# [Task description]
All lines in the data that hold the word "prediction" need copying.

# [Given information]

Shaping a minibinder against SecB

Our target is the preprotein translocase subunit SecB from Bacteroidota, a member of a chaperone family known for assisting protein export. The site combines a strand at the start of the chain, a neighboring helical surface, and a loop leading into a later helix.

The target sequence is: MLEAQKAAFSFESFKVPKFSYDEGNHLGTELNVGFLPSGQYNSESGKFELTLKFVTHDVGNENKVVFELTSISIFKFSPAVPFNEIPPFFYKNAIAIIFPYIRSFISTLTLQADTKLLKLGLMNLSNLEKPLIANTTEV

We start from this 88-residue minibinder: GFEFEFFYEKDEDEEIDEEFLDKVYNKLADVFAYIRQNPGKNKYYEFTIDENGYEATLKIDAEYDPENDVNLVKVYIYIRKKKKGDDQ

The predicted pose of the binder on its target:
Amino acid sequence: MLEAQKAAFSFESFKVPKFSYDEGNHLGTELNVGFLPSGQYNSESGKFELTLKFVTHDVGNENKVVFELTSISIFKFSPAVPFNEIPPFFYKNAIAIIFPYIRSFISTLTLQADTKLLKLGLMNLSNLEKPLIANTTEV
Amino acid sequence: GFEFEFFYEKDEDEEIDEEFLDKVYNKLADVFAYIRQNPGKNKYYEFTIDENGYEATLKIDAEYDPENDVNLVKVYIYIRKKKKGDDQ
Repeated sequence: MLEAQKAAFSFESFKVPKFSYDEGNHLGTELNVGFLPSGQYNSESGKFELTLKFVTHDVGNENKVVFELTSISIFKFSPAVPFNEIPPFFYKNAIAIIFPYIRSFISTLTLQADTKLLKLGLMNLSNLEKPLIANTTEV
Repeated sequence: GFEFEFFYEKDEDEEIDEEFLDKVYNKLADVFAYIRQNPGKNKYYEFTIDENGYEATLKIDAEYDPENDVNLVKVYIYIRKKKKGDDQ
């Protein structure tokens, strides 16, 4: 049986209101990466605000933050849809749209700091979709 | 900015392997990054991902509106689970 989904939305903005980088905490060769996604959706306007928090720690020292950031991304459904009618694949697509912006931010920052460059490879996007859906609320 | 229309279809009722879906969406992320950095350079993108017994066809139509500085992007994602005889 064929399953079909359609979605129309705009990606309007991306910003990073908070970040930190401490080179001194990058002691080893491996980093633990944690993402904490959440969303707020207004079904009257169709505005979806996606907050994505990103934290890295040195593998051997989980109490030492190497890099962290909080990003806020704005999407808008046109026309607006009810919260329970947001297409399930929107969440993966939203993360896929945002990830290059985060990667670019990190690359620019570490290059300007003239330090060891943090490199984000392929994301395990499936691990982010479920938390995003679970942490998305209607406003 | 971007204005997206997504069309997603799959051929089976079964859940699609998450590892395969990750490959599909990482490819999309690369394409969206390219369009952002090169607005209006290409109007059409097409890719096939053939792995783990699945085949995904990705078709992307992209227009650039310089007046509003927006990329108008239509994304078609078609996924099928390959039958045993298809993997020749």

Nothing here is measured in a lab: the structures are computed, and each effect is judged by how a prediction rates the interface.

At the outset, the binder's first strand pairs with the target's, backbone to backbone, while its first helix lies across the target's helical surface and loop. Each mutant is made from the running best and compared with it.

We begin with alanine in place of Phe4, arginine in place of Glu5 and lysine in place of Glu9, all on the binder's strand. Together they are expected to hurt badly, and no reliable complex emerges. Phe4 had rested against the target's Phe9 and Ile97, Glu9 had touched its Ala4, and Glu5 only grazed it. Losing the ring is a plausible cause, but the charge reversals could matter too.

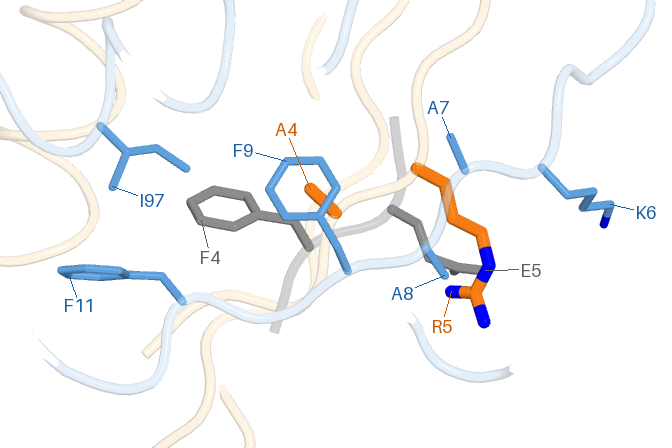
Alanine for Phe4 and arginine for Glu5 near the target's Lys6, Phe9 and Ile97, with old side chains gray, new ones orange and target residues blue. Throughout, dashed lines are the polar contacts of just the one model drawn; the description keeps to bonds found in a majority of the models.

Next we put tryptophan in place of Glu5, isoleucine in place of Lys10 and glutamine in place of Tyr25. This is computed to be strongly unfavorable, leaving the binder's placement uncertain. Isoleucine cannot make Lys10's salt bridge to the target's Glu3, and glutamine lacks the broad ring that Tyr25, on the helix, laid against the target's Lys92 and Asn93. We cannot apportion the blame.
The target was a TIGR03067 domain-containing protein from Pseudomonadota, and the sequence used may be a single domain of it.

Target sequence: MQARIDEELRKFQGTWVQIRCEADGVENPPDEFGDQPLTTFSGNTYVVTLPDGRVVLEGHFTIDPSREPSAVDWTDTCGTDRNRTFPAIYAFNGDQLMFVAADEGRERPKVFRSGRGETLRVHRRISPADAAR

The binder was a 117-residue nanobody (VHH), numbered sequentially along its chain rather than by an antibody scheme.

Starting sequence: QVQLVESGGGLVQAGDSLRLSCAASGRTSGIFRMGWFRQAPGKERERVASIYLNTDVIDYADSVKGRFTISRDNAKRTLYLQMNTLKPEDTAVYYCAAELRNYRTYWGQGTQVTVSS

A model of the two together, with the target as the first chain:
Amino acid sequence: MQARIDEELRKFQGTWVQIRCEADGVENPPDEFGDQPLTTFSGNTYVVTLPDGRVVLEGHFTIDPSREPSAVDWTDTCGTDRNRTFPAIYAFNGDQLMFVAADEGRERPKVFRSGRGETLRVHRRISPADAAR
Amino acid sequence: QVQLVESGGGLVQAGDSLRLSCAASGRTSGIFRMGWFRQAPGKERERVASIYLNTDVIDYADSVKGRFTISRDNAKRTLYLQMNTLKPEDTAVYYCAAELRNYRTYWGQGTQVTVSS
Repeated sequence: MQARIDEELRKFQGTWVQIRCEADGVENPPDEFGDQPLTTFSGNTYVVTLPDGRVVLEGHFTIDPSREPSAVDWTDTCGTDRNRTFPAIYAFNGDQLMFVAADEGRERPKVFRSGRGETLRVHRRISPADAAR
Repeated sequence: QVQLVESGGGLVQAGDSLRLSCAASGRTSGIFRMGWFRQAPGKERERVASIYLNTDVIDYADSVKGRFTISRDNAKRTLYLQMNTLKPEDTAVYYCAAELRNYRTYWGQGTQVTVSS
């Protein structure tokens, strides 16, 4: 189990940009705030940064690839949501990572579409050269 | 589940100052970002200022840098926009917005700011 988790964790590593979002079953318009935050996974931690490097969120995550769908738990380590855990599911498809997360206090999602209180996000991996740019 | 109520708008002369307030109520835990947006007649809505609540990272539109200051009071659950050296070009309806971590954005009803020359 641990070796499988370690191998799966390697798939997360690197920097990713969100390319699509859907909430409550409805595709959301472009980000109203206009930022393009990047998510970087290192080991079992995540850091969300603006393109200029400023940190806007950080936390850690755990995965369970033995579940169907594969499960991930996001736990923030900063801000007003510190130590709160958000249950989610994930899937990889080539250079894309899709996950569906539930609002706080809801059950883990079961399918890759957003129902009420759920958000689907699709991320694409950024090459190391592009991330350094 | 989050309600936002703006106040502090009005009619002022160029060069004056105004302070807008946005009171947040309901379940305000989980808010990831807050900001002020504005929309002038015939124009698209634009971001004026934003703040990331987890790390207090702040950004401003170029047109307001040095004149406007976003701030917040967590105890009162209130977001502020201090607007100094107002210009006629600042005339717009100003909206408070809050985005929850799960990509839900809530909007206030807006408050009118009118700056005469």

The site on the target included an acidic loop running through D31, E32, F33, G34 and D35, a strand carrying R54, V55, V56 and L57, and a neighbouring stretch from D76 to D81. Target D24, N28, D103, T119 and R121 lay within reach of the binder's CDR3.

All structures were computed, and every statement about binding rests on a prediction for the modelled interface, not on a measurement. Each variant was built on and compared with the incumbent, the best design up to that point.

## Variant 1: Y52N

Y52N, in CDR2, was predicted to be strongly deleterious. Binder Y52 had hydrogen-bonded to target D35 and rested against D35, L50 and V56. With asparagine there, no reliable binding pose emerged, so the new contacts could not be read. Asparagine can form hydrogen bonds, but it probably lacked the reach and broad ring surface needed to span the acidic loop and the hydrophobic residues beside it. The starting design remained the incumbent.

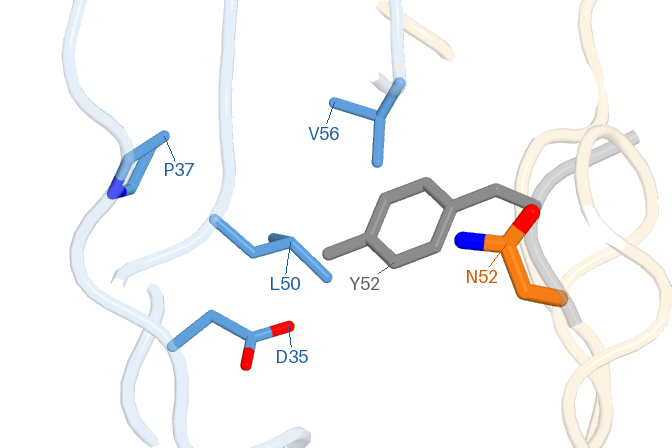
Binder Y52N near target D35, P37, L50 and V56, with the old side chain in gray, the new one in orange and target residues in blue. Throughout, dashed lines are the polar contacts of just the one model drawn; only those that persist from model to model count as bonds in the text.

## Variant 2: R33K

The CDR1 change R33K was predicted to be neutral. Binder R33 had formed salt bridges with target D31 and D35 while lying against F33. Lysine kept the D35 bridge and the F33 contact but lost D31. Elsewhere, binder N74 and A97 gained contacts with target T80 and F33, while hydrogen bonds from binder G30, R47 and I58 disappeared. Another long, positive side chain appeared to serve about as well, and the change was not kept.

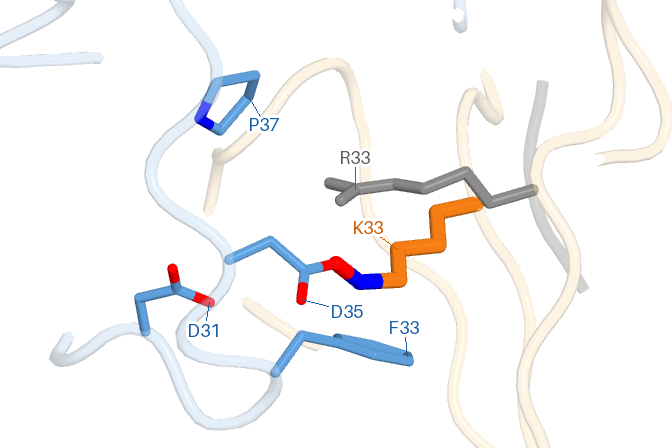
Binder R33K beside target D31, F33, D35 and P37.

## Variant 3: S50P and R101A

# [Task response]
Nothing here is measured in a lab: the structures are computed, and each effect is judged by how a prediction rates the interface.
All structures were computed, and every statement about binding rests on a prediction for the modelled interface, not on a measurement. Each variant was built on and compared with the incumbent, the best design up to that point.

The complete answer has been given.